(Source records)
——

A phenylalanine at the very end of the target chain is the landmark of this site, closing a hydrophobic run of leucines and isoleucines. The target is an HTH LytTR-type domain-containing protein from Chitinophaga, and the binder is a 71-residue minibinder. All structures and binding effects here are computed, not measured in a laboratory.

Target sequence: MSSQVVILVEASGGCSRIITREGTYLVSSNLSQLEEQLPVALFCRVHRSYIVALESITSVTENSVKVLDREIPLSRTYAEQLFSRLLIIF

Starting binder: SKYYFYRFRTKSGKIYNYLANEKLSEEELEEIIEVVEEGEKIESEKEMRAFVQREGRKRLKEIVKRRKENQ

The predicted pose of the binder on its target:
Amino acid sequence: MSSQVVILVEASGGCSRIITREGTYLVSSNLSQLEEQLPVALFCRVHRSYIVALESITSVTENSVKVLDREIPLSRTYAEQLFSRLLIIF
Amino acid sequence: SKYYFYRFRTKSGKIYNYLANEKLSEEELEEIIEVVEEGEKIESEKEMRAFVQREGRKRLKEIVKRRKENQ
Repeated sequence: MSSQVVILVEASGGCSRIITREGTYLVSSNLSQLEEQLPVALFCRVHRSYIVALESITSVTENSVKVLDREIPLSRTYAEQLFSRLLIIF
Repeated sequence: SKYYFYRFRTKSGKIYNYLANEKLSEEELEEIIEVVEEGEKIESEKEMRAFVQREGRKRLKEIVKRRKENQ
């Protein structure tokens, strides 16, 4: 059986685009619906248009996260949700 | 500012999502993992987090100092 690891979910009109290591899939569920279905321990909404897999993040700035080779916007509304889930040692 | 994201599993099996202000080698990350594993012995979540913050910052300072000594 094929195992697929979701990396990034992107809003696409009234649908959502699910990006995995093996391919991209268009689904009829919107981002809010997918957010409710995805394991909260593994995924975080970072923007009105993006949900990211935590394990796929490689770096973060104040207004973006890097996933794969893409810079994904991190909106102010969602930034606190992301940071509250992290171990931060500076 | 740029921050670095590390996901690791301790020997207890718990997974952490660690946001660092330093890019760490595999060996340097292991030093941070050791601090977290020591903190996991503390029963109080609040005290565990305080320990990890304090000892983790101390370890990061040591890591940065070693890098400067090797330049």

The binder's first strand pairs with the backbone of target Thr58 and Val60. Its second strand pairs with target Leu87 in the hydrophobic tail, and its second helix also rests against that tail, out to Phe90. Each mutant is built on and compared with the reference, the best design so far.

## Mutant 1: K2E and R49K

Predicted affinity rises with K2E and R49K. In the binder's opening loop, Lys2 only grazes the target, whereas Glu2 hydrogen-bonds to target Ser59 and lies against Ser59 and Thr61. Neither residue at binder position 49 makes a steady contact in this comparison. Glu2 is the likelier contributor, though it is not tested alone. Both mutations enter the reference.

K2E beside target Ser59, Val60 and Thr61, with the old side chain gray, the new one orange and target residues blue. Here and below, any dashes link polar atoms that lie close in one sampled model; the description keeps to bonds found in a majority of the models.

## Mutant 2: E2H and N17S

——

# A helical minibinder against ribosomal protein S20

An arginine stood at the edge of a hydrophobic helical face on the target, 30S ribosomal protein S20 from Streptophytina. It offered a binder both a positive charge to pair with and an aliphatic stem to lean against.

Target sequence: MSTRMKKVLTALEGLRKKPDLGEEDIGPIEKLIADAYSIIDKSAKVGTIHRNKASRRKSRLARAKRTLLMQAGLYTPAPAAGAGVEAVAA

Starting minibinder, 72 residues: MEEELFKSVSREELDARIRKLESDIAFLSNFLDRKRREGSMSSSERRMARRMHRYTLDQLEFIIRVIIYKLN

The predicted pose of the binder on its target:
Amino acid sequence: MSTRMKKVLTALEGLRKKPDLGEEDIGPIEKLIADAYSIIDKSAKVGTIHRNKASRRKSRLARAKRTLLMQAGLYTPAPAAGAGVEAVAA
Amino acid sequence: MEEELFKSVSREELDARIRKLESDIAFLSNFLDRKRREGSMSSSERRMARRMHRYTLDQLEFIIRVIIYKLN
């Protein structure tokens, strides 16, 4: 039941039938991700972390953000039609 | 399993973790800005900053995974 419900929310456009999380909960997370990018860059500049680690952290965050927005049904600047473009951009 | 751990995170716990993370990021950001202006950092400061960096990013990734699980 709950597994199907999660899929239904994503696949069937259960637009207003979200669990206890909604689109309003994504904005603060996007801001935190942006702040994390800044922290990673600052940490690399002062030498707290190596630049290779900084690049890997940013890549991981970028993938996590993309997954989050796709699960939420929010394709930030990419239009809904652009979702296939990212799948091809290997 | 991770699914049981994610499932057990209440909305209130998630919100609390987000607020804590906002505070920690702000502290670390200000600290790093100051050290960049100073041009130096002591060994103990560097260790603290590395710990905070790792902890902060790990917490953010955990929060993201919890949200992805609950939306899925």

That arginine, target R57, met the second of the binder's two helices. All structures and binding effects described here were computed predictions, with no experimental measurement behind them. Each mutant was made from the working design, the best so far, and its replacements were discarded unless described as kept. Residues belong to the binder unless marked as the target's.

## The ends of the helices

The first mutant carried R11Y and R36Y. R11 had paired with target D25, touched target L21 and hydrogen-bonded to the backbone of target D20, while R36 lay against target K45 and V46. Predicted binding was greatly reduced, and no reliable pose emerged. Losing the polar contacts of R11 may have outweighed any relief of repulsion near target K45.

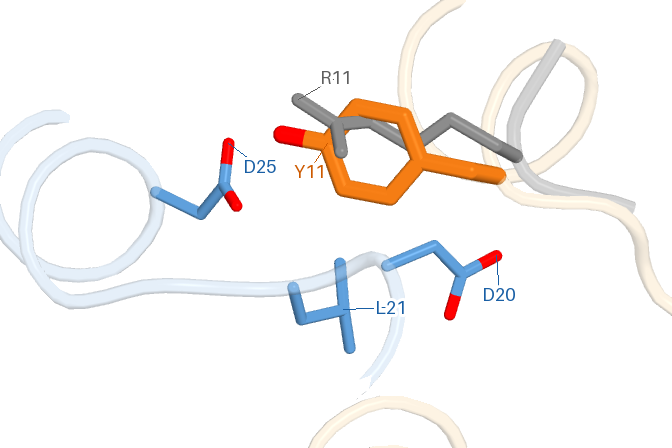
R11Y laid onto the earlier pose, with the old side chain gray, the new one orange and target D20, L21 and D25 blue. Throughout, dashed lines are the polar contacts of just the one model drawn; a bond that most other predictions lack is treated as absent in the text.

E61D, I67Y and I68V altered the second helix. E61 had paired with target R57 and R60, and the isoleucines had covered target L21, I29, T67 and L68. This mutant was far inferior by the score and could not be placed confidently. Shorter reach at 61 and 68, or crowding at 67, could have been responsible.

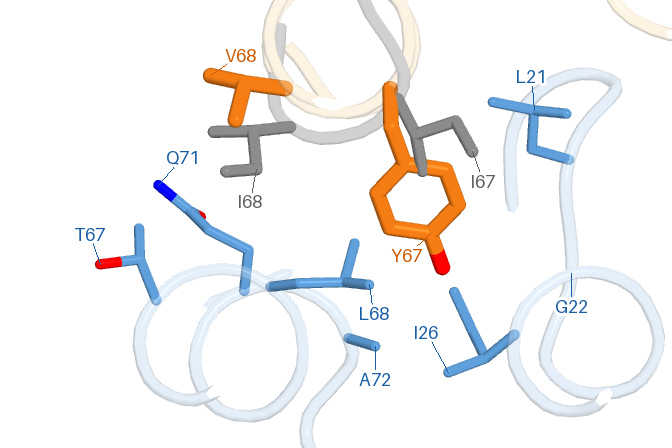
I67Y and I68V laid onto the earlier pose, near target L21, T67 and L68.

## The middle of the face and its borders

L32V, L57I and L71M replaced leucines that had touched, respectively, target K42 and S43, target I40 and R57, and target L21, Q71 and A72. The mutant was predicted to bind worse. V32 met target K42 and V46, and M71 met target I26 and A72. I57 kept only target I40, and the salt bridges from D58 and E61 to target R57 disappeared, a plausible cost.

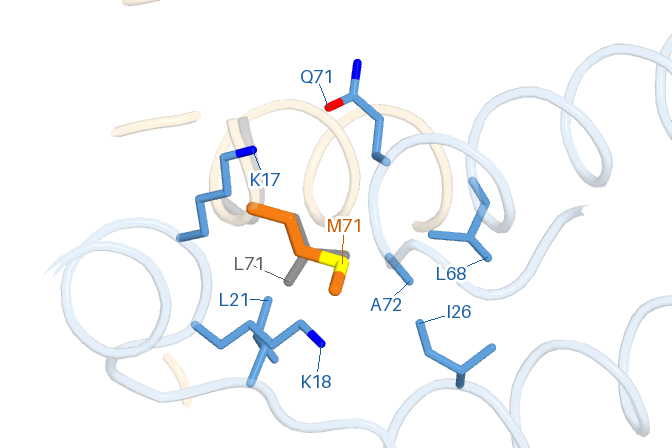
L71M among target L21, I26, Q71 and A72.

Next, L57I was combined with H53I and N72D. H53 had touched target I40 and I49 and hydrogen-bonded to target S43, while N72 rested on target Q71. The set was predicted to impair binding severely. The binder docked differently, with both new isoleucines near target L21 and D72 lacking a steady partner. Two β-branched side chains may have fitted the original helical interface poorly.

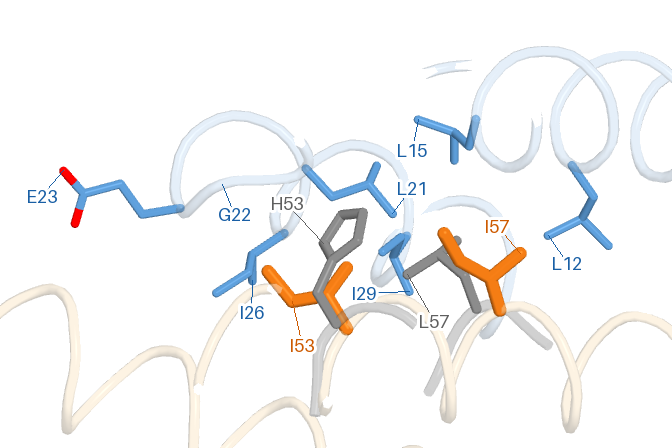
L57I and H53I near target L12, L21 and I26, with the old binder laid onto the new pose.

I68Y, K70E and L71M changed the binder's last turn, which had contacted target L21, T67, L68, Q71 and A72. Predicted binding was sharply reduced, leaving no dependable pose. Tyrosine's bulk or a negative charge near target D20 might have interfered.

——

> Assignment
Count the lines in the records above that contain the word "model", and give only the number.

> Task response
2